My husband used to make me feel like the sexiest woman alive. Now his idea of seduction is "Wanna do it tonight?"
Oct 22, 2002 | Dear Reader,
Last week this column was made Premium. Many of you expressed disappointment and outrage; many others signed up for subscriptions; some probably did both. There was a considerable venting of feelings, particularly because it was done without notice -- which was a mistake on our part. To all those who responded in whatever way, I want to say thank you for your passionate engagement with Salon and with this column.
This week, the column is free once more. But there are more changes planned, starting next week. On Monday, "Since you asked ..." will be relaunched as a daily column. Three days a week the column will be free; two days a week it will be available only to Salon Premium subscribers.
These are business decisions, and I stay out of all that. I just write the column. It's best that way. I leave it to the hard-working business people here at Salon to keep the lights on.
Let me just restate the obvious: I love doing the column, and I love hearing about you and your lives. It's without a doubt the most remarkable experience of my writing career. I continue to be humbled and amazed by the depth, variety and sincerity of the real-life tales you tell. The only way this can go on is if Salon does well as a business. Ergo, whatever it takes. I hope you can support that.

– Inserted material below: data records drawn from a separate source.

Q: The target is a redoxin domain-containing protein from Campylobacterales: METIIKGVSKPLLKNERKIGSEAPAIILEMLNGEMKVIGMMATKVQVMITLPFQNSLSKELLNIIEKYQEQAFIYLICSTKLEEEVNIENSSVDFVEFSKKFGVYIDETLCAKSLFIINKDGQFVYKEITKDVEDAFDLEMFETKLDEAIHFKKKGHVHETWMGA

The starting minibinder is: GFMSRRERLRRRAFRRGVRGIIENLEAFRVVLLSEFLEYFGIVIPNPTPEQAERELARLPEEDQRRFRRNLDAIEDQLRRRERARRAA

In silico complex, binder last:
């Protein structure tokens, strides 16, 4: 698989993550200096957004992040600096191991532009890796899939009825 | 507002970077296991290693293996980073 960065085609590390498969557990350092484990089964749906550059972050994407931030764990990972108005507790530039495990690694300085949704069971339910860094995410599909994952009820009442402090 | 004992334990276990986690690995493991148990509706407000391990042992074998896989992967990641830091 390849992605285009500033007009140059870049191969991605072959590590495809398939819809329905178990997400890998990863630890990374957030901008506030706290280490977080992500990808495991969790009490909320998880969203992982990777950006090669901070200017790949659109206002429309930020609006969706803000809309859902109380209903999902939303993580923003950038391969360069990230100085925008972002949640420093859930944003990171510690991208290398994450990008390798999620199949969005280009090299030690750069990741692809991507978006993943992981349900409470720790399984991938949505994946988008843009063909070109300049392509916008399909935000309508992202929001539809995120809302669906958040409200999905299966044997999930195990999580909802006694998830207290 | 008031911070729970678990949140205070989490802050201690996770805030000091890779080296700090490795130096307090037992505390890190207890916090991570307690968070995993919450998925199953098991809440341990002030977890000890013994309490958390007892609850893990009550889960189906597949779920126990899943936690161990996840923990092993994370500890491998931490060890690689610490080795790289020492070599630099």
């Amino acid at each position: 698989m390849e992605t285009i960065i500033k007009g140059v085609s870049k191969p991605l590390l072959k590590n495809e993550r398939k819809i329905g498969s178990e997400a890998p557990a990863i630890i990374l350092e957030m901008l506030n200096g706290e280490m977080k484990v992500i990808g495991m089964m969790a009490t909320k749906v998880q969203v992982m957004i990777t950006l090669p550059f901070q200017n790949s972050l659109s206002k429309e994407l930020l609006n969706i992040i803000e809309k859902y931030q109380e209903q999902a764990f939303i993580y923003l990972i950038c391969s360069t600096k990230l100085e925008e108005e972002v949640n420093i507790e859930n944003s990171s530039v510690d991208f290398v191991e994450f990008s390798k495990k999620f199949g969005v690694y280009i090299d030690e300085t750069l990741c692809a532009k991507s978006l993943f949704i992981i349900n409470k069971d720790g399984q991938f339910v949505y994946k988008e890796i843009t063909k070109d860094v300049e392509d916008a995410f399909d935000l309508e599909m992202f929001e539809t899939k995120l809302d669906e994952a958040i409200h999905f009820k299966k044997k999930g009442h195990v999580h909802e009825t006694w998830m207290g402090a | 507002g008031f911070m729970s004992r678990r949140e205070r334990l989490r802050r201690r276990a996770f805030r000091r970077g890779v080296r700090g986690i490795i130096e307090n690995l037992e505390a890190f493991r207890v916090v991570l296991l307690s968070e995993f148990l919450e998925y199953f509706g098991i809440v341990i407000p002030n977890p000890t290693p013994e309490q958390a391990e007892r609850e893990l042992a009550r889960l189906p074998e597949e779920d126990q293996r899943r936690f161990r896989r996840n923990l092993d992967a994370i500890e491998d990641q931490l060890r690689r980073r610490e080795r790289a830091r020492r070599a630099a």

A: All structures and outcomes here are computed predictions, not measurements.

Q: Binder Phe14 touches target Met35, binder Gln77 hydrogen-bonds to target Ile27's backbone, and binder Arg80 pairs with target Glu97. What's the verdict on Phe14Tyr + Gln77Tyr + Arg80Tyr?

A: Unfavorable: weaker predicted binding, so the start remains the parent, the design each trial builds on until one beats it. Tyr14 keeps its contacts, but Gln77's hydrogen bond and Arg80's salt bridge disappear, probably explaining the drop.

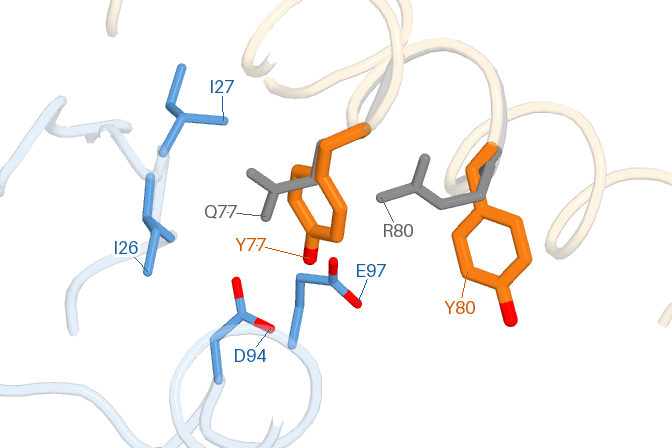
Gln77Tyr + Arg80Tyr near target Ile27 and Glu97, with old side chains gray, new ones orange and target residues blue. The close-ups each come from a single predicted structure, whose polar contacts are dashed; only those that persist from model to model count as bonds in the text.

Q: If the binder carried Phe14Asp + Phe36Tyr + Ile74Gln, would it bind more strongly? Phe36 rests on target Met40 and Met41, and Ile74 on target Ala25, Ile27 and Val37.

P.S. This is No. 50 and the column's one-year anniversary; it premiered Oct. 17, 2001.
Dear Cary,
My husband and I have been married for nearly eight years. We have a preschool-age son and another baby due in a few weeks. We have a wonderful marriage, and he's an excellent (quite nearly perfect) partner in all areas but one -- the seduction.
When my husband is feeling amorous, he usually communicates this with the oh-so-romantic line, "Wanna do it tonight?" He will make this proposal while looking at his e-mail or sweeping the floor or some activity equally unrelated and unsexy. At times he shows even less finesse, pointing to his crotch, tilting his head and whining about how horny he is. This makes me roll my eyes and want to run in the other direction. My usual response is, "Gee, no thanks." If I am trying to be a good sport (or if he has been a nice guy lately), I will follow up with, "How about another blow job, honey?" This takes only five to 10 minutes of effort on my part and will get him to shut up for a few days, but it is always followed by the same lousy approach later.
He was so wonderfully flirtatious earlier in our relationship. He could really make me feel like the sexiest, most beautiful woman alive. Why is he so lazy now? I have tried to tell him that his standard line isn't working for me, but I don't think the message is coming across. And I don't think it's just because I'm pregnant now, because this has been an issue for some time (as I recall, even before our first child was born). When we actually do have sex, it is great for both of us. But it is ridiculously infrequent, and I have to really focus to get into it, because my husband has not done anything to help me get in the mood.
I have asked a couple of my most trusted girlfriends about this, and I was surprised to hear that they had experienced this in either their current or past relationships. Is this just a guy thing? Are all men like this?
You've Gotta Be Kidding
Dear Gotta Be Kidding,
His approach does sound crude, but the pattern you describe is so pervasive that it's probably not fair to single him out. Reluctant as some of us are to admit it, domesticity, for all its benefits, can be passion poison. We accept it gladly because we want safety and routine, we want comfort and security, we want to raise kids and keep order in society and care for someone we love. But it's poison nonetheless.
The routine of life in a busy house gives birth to a kind of distracted emotional shorthand, a system of spiritual triage. Sonnets are reduced to Post-its on the refrigerator. Whatever is most urgent is what gets our attention, and romance gets neglected in favor of money, education, housing and other immediate concerns.
Bit by bit we get careless. We make short-term decisions that have long-term consequences. We have little unsatisfying moments whose sting lingers and works to further erode the passion that once was the life-giving center of the relationship. And all the time this is happening, the relationship is moving inexorably forward, developing a language, a collection of habits and a context all its own.
Sometimes you have to break the routine. It helps to get away somewhere, to be reminded of why you're together. And it helps to find a way to reintegrate the act of making love into the larger realm. I'm not sure quite how to explain how to do that, but if you break the routine that's killing the romance, the romance seems to reemerge, like a plant that's been deprived of what it needed.
You can go to counseling too, if you can't break the routine on your own, or if you're lost and can't focus, or if you're lost and he can't focus. You can use more candles at dinner and turn off the TV. You can send the kids to camp. You can camp yourself, in the back yard. But there's no doubt that being a couple in America and working for a living can drain your once consuming passion until the dark, wild and ageless drama of seduction is reduced to a snapping of the fingers and a pointing at the crotch. There is no simple solution. It's a fact. It's the way we live. It's who and what we are.
We ought to be better. But we're not. We're Americans, we rule the world, and we go to sleep hungry, restless and alone.